Skeptics question not only the tough deadline, but whether India should be spending almost $90 million on a scientific mission that comes amid economic slowdown in India and after the US has already undertaken a similar mission.

Not everyone has been critical, however. “India is a country which works on different levels,” says Krishan Lal, president of the Indian National Science Academy. “On the one hand, we have a space mission, on the other hand a large number of bullock carts. You can’t, say, remove all the bullock carts, then move into space. You have to move forward in all directions.”            

No space race

Officials have defended their program: ISRO chief Radhakrishnan pointed out that of this year’s budget, 55 percent was allocated to space applications like communication, navigation, and remote sensing, 36 percent to launch vehicles and just 9 percent to science and exploration missions including Chandrayan 2 and the Mars orbiter.

Many observers agree that prestige is partly behind the Mars mission (the announcement was made when it became clear that the second Moon mission would not keep its 2013 date and even took the scientific community by surprise). But they also say there is little evidence India is engaged in a real space race. China’s space exploration program is far ahead of India’s, especially in manned spaceflight.

“India’s space program will be driven by its budgets, not by a race with competitors,” said Dinshaw Mistry, an associate professor of political science at the University of Cincinnati specializing in nuclear, missile, and space technology, in an e-mail. The Mars mission is “relatively cheap,” he notes, “costing no more than launching a satellite, while a manned mission is an order of magnitude more expensive and far more risky.”

Less controversial has been ISRO’s entry into the multibillion dollar international commercial launch market via Antrix, its commercial arm. India has launched 29 foreign satellites during the past decade, including the simultaneous launch of the French SPOT 6 and a Japanese microsatellite in September.

But “India has barely begun to scratch the surface” of the market, says Susmita Mohanty, founder and CEO of Earth2Orbit, India’s first private space start-up.

ISRO is still perfecting its Geosynchronous Launch Vehicle,which is meant for launching telecommunications satellites, but it has a robust Polar Satellite Launch Vehicle for launching earth observation satellites, Dr. Mohanty notes. Theoretically ISRO is capable of building and launching five to six Polar Satellite Launch Vehicles a year but for the past few years, has launched about two a year, she says, “most likely because our national priorities precede any commercial intent.”

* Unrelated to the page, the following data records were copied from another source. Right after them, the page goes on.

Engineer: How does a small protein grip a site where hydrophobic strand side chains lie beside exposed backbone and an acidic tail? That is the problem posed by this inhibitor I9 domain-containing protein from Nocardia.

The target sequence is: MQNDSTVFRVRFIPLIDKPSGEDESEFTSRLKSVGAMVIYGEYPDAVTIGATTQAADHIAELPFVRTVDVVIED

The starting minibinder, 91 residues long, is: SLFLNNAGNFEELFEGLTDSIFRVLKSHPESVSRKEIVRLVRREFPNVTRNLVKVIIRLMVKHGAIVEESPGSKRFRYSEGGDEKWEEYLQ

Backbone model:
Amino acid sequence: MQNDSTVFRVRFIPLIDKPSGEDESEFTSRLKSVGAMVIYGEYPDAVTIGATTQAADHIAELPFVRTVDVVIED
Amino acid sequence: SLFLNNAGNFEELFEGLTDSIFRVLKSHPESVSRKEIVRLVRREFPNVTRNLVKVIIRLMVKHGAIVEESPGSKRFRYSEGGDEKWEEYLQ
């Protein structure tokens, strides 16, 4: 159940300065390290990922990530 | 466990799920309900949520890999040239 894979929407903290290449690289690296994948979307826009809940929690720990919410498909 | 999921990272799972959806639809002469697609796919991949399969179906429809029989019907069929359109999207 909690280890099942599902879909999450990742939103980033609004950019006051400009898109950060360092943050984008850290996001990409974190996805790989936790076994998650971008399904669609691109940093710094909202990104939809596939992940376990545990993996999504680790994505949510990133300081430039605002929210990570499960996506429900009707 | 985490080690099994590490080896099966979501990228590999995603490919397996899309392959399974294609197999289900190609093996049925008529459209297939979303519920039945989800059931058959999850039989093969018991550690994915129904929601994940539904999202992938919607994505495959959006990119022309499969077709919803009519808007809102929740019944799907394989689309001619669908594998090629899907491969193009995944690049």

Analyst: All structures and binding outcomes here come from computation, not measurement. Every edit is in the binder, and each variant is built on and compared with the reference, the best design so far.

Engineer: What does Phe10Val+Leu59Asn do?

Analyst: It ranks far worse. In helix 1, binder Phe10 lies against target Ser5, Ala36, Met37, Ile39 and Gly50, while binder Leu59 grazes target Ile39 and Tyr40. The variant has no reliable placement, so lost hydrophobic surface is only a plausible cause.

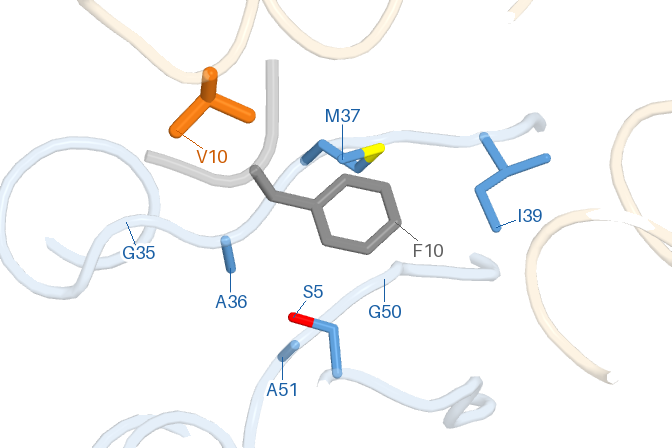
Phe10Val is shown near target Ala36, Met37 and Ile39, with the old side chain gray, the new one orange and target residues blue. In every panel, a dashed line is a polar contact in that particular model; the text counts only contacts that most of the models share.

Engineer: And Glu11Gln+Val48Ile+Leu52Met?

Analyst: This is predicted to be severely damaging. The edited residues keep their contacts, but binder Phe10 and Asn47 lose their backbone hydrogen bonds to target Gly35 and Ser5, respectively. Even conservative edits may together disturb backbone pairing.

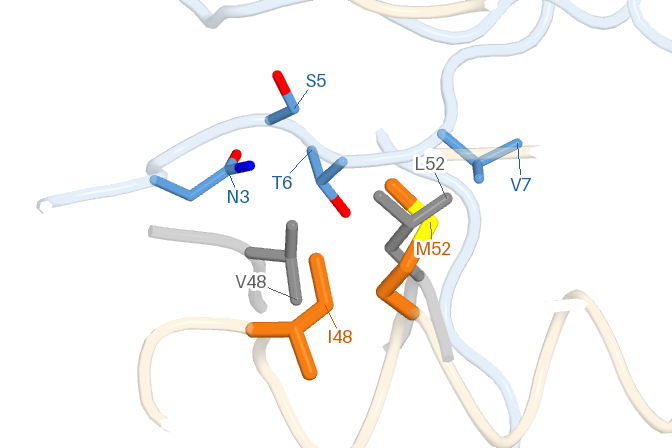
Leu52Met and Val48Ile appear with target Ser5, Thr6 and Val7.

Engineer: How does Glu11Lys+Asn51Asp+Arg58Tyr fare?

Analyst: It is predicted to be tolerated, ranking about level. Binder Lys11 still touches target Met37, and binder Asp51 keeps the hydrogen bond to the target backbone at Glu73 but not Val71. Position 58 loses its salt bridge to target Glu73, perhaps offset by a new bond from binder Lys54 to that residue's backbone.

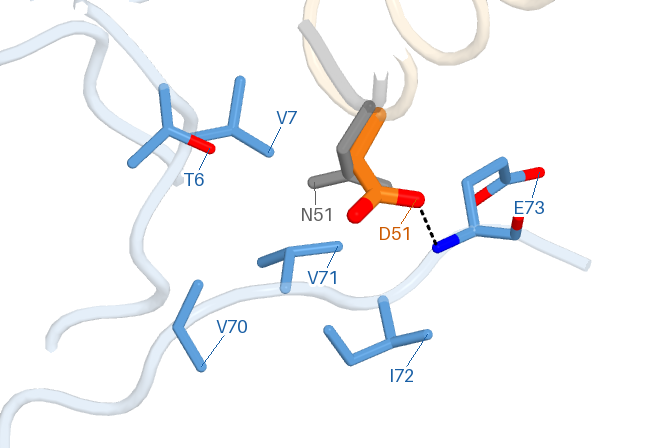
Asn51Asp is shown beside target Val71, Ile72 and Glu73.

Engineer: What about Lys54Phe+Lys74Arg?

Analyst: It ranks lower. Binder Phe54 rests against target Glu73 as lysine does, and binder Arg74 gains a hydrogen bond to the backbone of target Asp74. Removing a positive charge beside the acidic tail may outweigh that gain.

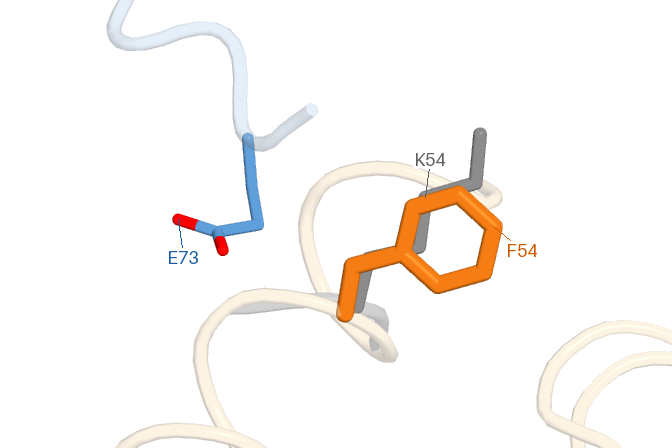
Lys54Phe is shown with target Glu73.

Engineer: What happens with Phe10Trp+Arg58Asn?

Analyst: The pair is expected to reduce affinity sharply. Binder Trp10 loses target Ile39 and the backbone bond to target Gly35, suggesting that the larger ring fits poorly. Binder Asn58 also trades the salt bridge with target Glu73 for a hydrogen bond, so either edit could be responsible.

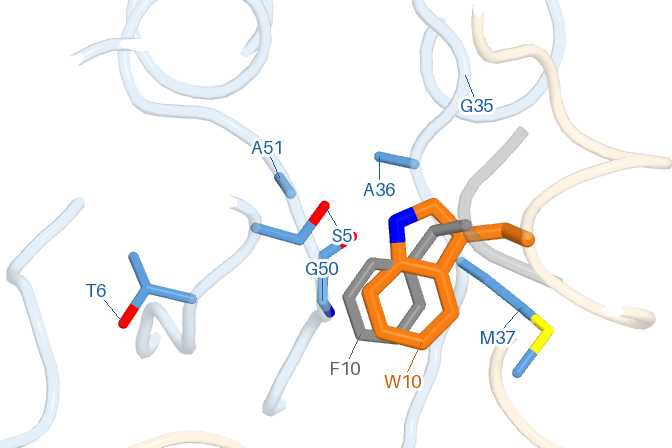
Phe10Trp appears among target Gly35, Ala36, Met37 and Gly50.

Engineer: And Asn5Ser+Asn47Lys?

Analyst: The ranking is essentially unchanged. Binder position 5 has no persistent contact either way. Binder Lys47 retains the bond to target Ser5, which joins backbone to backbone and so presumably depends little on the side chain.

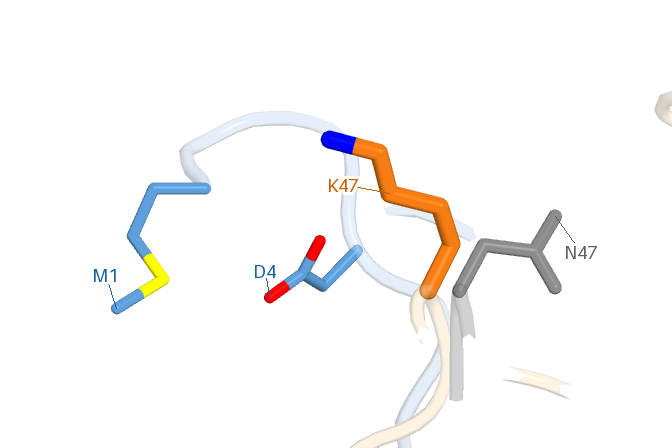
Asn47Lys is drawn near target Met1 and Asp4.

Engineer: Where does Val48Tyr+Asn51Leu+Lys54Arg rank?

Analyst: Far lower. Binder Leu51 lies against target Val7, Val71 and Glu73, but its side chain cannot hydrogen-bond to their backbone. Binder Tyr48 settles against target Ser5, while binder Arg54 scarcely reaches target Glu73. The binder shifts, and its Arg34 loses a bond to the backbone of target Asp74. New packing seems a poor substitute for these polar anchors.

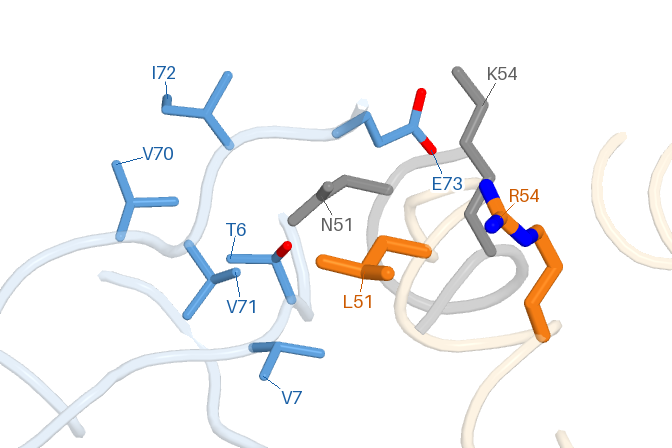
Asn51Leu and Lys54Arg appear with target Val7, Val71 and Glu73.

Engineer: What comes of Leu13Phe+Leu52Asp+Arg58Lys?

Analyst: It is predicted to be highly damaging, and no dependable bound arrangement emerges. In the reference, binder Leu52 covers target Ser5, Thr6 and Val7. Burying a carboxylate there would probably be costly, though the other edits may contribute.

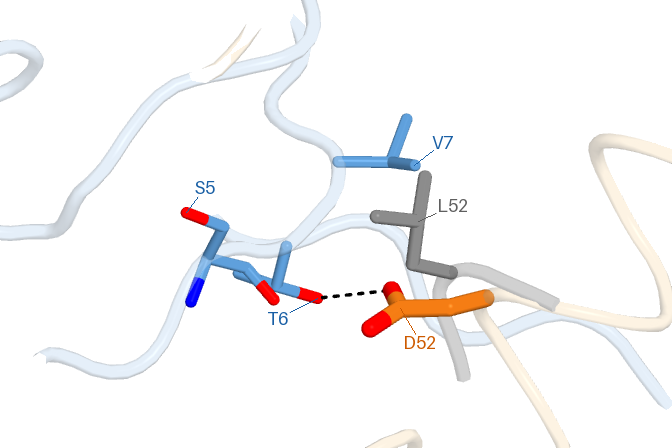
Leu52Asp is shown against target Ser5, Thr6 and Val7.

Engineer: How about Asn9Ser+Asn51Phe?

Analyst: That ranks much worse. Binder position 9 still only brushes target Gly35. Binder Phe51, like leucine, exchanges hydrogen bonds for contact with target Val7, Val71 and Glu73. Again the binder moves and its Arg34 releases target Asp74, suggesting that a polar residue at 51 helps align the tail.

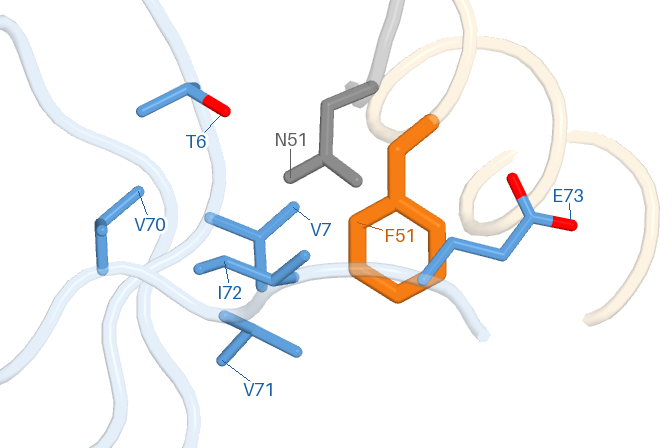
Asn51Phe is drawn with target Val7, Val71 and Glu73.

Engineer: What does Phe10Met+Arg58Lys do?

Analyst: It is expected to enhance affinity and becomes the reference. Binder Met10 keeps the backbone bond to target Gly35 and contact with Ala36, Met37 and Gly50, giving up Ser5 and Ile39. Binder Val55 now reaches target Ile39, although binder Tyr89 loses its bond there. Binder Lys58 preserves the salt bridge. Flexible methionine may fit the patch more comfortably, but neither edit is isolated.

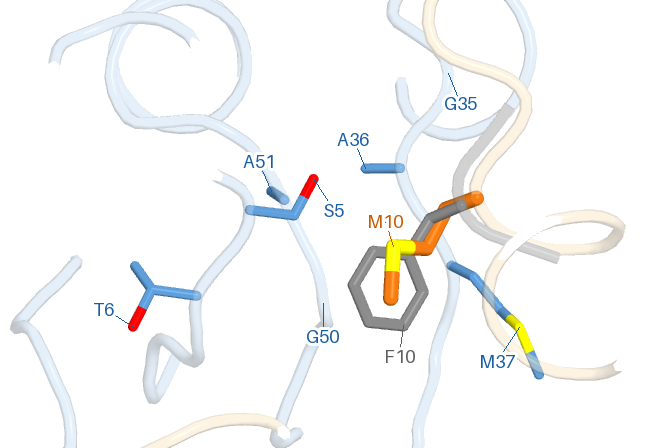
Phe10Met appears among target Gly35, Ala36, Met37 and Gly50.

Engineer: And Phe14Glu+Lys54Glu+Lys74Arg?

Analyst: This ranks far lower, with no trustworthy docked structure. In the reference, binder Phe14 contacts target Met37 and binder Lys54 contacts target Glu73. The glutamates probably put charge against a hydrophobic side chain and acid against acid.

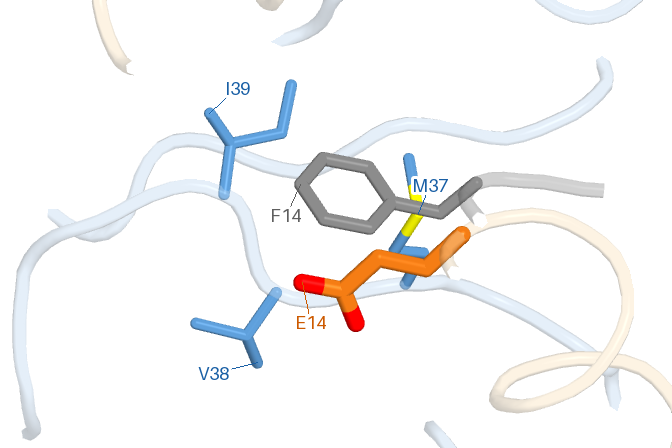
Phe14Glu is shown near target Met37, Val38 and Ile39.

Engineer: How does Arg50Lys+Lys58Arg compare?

To grab a greater chunk of the market, says Mohanty, who has previously worked in the aerospace industry in US and Europe, ISRO would have to “develop a more international outlook” and privatize routine rocket manufacturing.

There are signs that this is already happening. At the recent close of Bangalore's Space Expo, Radhakrishnan said that ISRO plans to encourage private participation so that it can focus on research and development. He suggested that what India needs is a consortium of big space contracting companies similar to the US. 

“We can learn from Europe and America though their situation is different,” he said.